Richard Rohr Meditation: Radical Politics

If you walk around with hatred and prejudice in your heart and mind all day, morally you’re just as much a killer as the one who pulls out the gun. That seems to be what Jesus is saying. The evil and genocide of World War II was the final result of decades of negative and paranoid thinking among good German Christians, Catholic and Lutheran. The tragic fascism of Nazi Germany was fomenting in people’s hearts long before a political leader came to catalyze their hate and resentment. Now it seems we are seeing the same in the United States.

Jesus tells us to not harbor hateful anger or call people names even in our hearts like “fool” or “worthless person” (Matthew 5:22). If we’re walking around all day thinking, “What an idiot he is,” we are already in the state of sin. Sin is more a state of separation and superiority than any concrete action—which is only the symptom. How we live in our hearts is our real truth.
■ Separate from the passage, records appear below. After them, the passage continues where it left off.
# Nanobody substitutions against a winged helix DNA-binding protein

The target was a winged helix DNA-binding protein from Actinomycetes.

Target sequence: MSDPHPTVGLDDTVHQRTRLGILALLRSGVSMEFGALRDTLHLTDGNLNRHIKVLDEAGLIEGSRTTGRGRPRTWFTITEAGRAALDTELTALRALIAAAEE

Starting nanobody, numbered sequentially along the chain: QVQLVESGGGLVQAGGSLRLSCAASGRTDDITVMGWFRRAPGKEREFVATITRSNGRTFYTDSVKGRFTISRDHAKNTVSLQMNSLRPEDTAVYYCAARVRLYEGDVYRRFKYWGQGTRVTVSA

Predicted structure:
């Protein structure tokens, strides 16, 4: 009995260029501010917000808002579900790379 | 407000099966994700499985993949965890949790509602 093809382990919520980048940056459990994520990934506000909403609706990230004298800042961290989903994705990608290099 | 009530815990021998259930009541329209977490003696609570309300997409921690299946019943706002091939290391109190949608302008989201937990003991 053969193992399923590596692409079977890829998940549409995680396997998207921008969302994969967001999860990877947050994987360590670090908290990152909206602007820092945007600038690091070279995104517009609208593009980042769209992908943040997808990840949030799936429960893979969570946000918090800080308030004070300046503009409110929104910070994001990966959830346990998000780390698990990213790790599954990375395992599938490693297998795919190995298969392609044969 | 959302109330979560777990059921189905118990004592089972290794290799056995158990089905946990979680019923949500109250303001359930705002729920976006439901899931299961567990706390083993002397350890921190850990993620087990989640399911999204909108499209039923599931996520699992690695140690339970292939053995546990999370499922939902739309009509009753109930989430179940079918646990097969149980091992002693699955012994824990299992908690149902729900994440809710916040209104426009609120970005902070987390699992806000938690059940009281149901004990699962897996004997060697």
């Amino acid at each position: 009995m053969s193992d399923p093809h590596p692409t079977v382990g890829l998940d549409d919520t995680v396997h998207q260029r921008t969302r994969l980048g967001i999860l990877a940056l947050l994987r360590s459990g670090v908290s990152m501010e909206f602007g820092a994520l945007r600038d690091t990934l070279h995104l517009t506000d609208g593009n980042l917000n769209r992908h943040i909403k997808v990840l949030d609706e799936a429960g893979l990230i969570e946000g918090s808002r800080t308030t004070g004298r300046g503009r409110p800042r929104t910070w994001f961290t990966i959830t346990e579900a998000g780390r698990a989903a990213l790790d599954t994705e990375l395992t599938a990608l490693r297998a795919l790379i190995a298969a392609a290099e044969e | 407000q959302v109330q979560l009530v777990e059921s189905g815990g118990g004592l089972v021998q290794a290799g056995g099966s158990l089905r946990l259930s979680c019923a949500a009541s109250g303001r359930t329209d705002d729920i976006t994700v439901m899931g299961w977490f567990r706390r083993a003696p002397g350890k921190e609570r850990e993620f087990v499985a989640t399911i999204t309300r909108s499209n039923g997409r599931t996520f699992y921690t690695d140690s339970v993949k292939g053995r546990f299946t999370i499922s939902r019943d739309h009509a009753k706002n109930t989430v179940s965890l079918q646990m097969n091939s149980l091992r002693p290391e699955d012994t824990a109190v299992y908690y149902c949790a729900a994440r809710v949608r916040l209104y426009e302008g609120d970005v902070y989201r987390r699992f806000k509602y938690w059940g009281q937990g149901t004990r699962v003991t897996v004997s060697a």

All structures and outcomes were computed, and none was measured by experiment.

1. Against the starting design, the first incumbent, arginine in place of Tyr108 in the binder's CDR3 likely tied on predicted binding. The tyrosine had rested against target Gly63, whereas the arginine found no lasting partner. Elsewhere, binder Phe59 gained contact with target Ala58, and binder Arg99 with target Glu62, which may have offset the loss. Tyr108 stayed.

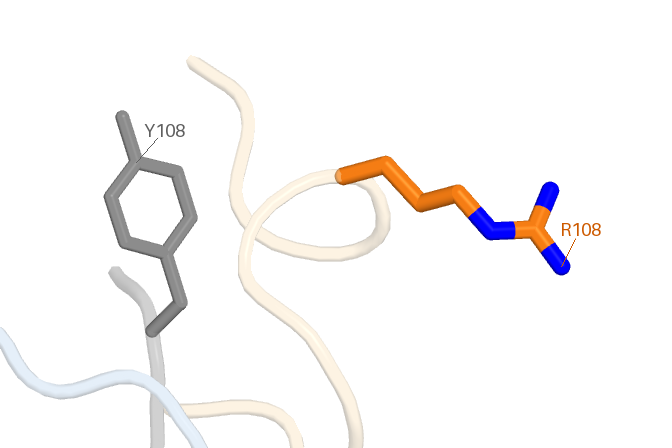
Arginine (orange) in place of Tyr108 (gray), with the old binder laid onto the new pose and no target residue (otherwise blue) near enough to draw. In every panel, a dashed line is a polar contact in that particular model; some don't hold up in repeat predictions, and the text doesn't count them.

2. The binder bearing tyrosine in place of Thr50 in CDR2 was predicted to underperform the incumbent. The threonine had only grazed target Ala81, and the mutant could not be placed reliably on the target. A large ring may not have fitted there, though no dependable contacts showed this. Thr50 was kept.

.. Jesus insists that we love our enemies and pray for those who persecute us (Matthew 5:44). For Jesus, prayer seems to be a matter of waiting in love, returning to love, trusting that love is the unceasing stream of reality. Prayer isn’t primarily words; it’s an attitude, a stance, a state that precedes “saying” any individual prayers. That’s why Paul could say, “Pray unceasingly” (1 Thessalonians 5:17). If we think of prayer as requiring words, it is surely impossible to pray always.